The study found that from March to June:
- The cumulative decline in ethanol production and consumption exceeded 1.3 billion gallons.
- Nearly 500 million fewer bushels of corn were used in ethanol production.
- Industry revenues from ethanol and co-products sales were reduced by over $3.4 billion due to the combination of reduced output and lower prices.
Based on EIA and FAPRI projections and assuming current market conditions do not deteriorate, total pandemic-related revenue losses could approach $7 billion in 2020 and $1.8 billion in 2021.
If additional travel and business restrictions are adopted by states, the losses may surpass the $10 billion estimate from RFA’s initial forward-looking analysis released in April.

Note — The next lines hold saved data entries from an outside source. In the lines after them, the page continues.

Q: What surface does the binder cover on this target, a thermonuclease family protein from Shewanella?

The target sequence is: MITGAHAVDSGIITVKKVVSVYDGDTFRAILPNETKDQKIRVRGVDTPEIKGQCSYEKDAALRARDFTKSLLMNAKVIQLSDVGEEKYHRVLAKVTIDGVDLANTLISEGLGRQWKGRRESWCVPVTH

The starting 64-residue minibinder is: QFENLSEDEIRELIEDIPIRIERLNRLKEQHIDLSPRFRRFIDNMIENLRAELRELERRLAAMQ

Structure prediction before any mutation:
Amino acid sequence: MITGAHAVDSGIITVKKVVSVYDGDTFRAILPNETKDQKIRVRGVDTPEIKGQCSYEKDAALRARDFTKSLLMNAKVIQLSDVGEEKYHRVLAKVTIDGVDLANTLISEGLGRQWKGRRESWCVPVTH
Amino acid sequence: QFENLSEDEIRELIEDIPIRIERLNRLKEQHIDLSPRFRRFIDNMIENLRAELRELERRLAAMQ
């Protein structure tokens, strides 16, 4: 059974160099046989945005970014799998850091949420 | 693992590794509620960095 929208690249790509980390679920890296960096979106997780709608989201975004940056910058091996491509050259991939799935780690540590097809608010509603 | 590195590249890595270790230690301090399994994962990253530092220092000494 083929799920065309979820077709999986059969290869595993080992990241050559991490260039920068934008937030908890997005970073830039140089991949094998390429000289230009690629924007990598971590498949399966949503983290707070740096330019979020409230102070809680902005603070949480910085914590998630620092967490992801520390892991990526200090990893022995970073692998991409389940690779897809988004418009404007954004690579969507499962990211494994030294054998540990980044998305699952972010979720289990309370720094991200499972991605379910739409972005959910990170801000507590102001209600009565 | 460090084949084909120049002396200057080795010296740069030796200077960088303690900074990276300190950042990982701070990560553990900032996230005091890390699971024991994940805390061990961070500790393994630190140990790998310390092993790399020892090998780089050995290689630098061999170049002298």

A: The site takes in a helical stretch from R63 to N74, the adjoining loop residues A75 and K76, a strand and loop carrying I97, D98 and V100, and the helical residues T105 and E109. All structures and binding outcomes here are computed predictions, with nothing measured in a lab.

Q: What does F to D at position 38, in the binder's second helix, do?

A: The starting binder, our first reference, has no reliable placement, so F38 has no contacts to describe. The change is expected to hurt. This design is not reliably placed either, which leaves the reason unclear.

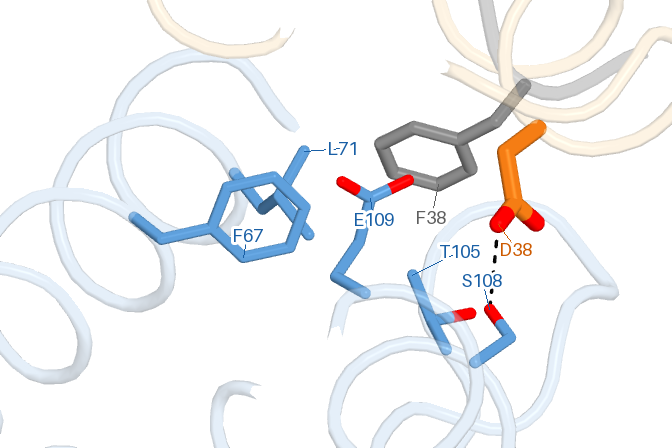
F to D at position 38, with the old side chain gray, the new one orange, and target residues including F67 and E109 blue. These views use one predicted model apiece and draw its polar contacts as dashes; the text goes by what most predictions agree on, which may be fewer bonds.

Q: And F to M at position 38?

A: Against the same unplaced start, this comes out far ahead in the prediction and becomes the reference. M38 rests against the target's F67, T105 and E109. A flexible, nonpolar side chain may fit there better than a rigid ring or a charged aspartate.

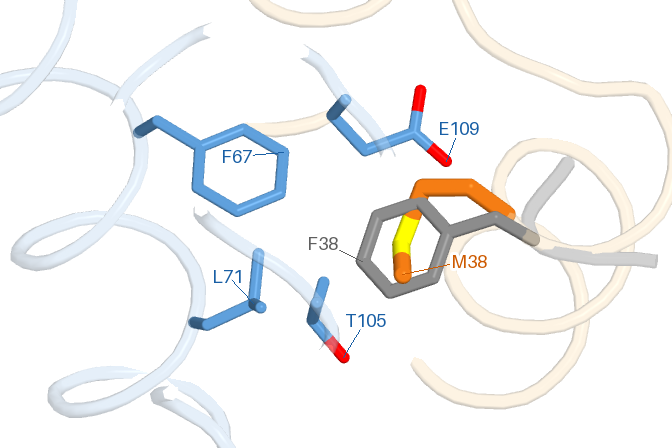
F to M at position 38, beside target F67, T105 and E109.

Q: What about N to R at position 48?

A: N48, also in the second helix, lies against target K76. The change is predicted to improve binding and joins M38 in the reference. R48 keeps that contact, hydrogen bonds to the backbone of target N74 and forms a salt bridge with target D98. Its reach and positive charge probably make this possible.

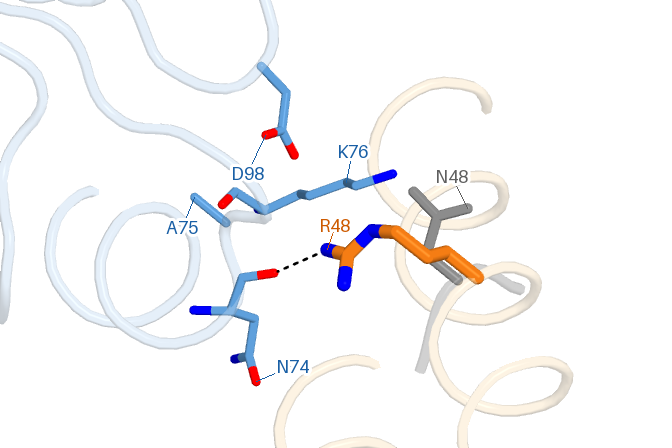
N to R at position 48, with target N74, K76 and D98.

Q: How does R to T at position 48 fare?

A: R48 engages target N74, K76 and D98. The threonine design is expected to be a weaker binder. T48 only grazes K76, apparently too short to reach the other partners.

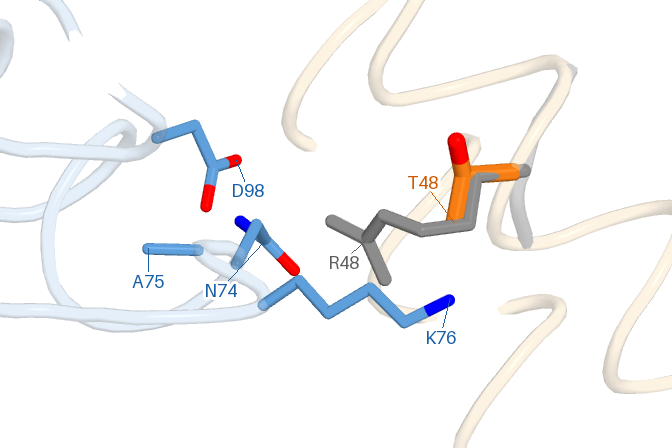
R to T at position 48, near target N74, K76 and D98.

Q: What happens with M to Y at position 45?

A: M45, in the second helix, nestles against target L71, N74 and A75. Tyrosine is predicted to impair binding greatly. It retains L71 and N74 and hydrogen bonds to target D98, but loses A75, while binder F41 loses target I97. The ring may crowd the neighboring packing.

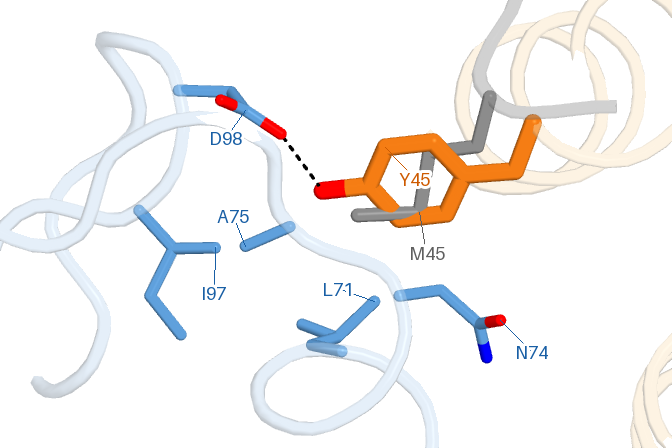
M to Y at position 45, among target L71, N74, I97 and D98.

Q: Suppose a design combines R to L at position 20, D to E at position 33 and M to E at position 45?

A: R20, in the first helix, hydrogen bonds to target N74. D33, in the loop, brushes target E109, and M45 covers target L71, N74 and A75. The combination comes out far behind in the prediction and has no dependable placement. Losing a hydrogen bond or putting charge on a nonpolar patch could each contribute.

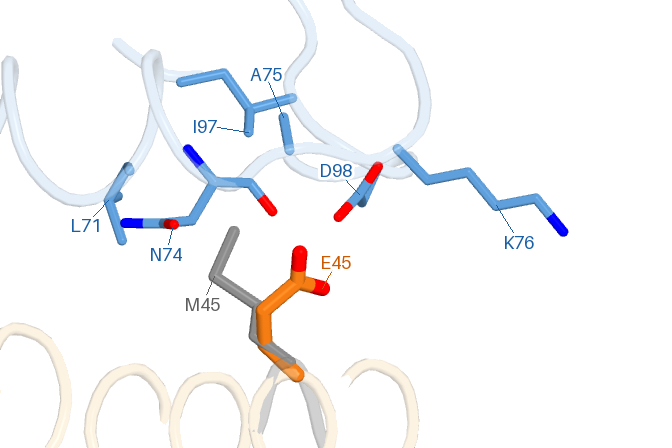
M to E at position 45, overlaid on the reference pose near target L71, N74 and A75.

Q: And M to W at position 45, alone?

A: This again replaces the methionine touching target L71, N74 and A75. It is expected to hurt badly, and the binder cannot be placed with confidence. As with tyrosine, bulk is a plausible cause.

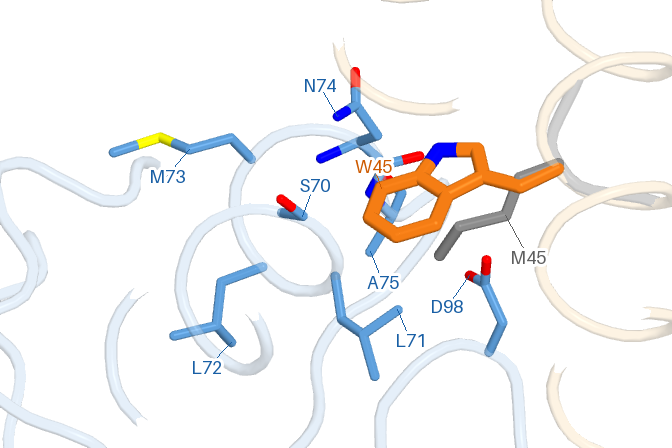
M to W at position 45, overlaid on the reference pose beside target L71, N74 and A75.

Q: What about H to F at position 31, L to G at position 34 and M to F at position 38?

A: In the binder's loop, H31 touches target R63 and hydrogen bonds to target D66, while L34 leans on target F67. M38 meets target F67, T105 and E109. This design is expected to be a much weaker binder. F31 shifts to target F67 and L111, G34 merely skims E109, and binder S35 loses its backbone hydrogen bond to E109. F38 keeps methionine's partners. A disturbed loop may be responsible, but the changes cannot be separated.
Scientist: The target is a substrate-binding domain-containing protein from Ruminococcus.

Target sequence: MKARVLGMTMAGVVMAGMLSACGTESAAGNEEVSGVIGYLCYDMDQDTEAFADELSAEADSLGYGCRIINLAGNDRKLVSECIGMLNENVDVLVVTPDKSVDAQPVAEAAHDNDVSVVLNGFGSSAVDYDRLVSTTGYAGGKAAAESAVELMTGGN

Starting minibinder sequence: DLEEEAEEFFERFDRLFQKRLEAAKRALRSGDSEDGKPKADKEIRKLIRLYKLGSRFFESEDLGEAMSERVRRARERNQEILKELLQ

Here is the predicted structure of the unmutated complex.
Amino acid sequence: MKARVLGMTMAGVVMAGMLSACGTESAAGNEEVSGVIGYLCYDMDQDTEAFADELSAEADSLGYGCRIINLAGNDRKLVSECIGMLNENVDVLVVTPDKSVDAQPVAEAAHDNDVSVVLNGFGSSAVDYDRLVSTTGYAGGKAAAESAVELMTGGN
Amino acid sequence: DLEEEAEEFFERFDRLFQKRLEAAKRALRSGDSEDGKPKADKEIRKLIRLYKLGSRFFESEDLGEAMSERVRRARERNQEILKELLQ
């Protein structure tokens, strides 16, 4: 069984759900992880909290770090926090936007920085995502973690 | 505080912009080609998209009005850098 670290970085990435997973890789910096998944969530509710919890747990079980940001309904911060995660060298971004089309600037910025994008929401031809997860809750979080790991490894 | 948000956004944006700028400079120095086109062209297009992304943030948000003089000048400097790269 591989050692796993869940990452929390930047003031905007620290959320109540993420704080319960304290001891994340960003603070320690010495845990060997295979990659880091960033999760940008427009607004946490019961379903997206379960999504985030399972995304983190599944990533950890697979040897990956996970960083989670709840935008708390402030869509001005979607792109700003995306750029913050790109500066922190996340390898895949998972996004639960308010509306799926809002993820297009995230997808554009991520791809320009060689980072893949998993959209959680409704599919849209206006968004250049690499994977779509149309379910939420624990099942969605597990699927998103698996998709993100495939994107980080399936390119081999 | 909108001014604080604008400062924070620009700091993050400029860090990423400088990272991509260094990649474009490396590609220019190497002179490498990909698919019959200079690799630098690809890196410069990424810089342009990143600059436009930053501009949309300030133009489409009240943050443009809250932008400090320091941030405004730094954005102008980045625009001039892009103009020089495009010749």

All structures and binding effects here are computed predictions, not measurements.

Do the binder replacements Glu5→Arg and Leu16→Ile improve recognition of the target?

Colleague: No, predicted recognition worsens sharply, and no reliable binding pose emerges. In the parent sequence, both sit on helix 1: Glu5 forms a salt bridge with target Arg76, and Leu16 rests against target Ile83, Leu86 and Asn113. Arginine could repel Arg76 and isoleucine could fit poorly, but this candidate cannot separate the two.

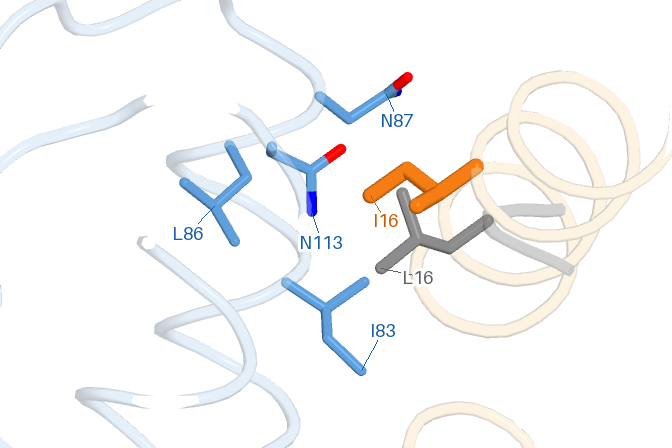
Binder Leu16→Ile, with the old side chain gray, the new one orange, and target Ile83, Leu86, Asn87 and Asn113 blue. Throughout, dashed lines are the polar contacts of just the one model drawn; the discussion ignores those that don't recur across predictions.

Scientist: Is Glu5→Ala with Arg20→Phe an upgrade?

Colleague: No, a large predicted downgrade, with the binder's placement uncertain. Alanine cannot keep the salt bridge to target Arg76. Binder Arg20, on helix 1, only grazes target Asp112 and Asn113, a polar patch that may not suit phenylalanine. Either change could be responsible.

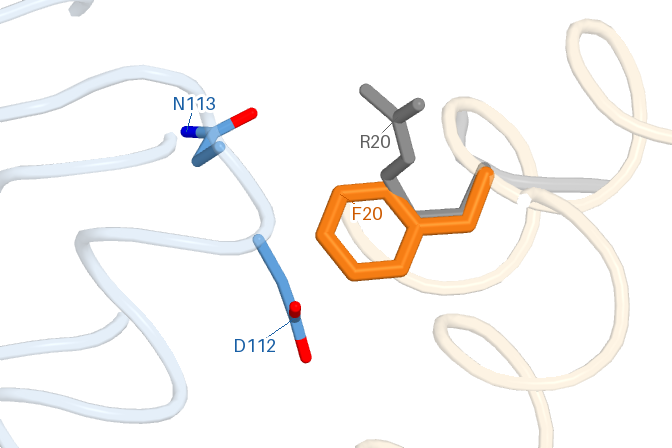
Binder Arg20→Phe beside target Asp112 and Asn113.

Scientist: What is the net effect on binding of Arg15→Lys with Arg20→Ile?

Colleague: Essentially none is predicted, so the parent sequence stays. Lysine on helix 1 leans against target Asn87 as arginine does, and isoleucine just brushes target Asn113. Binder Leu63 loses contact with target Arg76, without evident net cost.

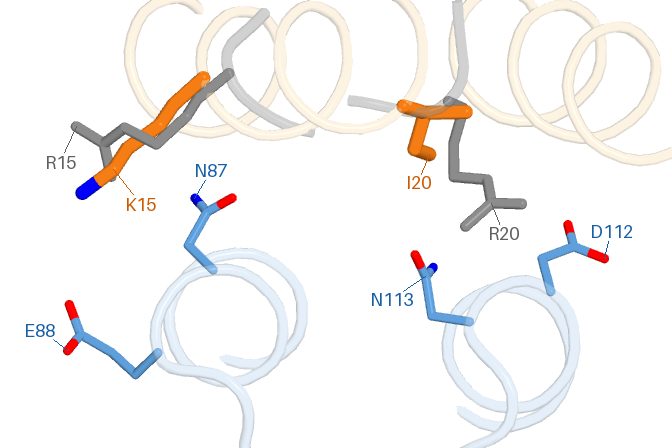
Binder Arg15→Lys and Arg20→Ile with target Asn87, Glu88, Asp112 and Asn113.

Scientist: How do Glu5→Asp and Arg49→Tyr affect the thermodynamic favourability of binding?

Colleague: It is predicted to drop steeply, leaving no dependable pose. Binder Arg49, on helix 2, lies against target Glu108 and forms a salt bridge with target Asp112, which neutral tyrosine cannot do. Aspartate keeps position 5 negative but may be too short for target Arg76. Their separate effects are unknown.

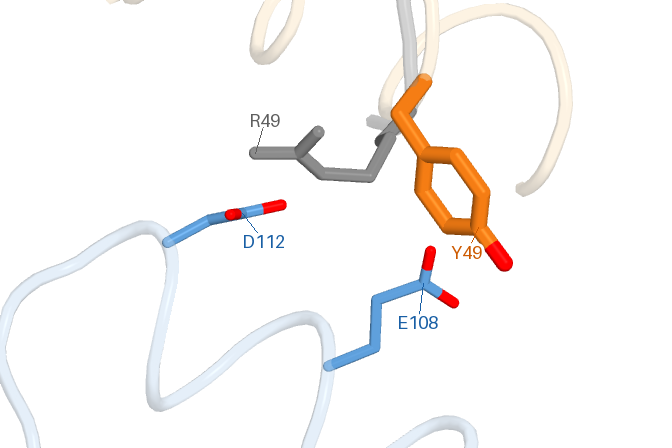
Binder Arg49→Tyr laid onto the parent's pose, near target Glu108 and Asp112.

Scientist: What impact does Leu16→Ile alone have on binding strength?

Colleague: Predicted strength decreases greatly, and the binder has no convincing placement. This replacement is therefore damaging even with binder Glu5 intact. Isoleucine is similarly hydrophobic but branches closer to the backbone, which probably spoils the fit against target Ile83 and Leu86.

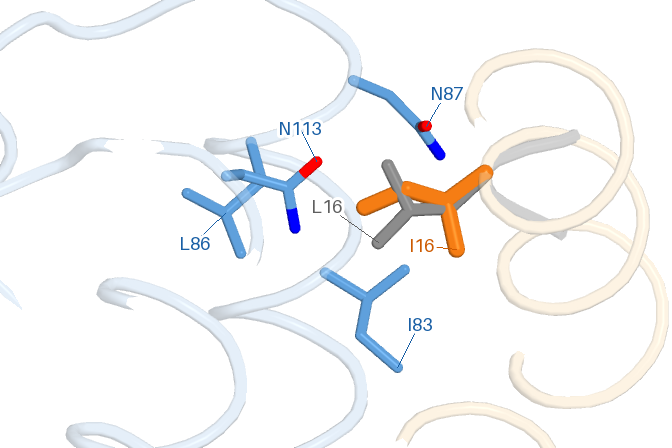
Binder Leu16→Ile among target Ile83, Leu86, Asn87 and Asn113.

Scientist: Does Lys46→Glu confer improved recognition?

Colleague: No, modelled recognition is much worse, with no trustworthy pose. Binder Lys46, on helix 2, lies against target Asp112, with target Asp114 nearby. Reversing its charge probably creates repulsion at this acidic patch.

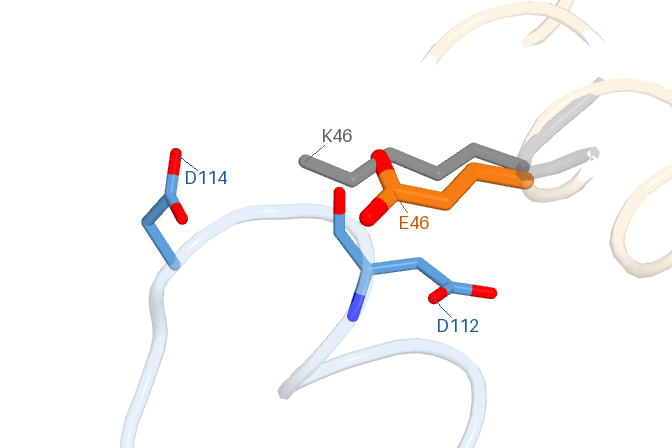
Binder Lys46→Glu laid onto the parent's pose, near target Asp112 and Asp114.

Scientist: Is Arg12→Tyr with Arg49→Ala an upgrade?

“At one point in late April, more than half of the ethanol industry’s production capacity was shut down,” said RFA President and CEO Geoff Cooper. “The idling of dozens of ethanol plants reverberated throughout rural America and sent ripple impacts across the farm economy. We have seen conditions improve since the low point in April, but ethanol production and consumption remain well below pre-COVID-19 levels.”